*** DATA EXTRACT ***

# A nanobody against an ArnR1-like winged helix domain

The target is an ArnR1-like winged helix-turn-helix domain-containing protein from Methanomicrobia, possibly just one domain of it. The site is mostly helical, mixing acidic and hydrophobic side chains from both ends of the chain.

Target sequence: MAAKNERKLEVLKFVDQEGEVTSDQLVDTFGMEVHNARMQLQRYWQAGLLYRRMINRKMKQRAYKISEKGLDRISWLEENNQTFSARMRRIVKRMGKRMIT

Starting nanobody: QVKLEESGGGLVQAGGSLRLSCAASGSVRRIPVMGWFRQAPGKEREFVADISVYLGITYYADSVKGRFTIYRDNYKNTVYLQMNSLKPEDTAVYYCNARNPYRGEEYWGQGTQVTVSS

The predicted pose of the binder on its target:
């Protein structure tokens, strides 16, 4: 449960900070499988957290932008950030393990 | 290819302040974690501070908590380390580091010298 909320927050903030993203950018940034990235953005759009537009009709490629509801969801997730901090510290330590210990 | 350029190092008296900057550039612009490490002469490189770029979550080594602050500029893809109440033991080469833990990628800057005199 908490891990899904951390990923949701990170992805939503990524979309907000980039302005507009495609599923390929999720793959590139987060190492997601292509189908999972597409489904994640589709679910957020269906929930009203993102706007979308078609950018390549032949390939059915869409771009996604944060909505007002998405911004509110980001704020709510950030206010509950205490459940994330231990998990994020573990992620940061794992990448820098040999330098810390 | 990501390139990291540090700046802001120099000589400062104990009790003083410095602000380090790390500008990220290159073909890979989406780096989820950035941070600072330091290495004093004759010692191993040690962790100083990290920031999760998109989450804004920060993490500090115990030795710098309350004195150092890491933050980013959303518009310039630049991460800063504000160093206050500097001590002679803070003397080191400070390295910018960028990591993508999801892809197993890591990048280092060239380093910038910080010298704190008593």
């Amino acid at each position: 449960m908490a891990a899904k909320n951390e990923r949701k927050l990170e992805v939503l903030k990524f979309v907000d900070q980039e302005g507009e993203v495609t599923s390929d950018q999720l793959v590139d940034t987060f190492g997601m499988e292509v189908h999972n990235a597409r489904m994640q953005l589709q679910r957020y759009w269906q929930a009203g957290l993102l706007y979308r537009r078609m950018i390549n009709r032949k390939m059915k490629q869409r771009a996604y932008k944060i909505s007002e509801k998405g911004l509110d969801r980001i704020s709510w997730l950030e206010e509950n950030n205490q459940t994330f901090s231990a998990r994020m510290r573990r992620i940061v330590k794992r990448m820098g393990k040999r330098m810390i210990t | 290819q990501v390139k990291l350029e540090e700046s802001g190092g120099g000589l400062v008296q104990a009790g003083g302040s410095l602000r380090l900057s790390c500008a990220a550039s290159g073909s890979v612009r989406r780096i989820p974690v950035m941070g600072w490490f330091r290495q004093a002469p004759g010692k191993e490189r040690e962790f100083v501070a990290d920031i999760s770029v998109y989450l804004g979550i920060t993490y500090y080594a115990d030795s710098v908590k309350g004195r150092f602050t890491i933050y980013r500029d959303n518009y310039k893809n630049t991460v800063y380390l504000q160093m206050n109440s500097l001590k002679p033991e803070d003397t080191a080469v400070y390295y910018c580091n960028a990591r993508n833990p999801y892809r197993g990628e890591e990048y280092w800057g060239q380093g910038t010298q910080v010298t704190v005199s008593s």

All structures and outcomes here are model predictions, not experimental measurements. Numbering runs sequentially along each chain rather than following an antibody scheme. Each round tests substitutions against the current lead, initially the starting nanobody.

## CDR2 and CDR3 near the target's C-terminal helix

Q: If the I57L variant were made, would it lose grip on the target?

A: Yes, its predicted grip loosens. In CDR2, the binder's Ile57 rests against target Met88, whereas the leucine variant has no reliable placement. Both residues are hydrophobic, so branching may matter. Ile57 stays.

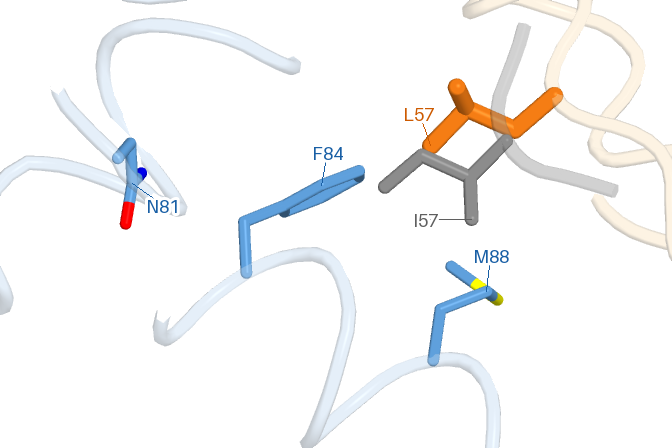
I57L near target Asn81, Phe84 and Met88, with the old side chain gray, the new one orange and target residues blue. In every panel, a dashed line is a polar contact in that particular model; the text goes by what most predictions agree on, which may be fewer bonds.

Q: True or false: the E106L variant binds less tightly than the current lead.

*** End of DATA EXTRACT ***

AIM OF THE TASK >> For every line above that includes the string "side", copy the line.

RESPONSE >>
The target is an ArnR1-like winged helix-turn-helix domain-containing protein from Methanomicrobia, possibly just one domain of it. The site is mostly helical, mixing acidic and hydrophobic side chains from both ends of the chain.
I57L near target Asn81, Phe84 and Met88, with the old side chain gray, the new one orange and target residues blue. In every panel, a dashed line is a polar contact in that particular model; the text goes by what most predictions agree on, which may be fewer bonds.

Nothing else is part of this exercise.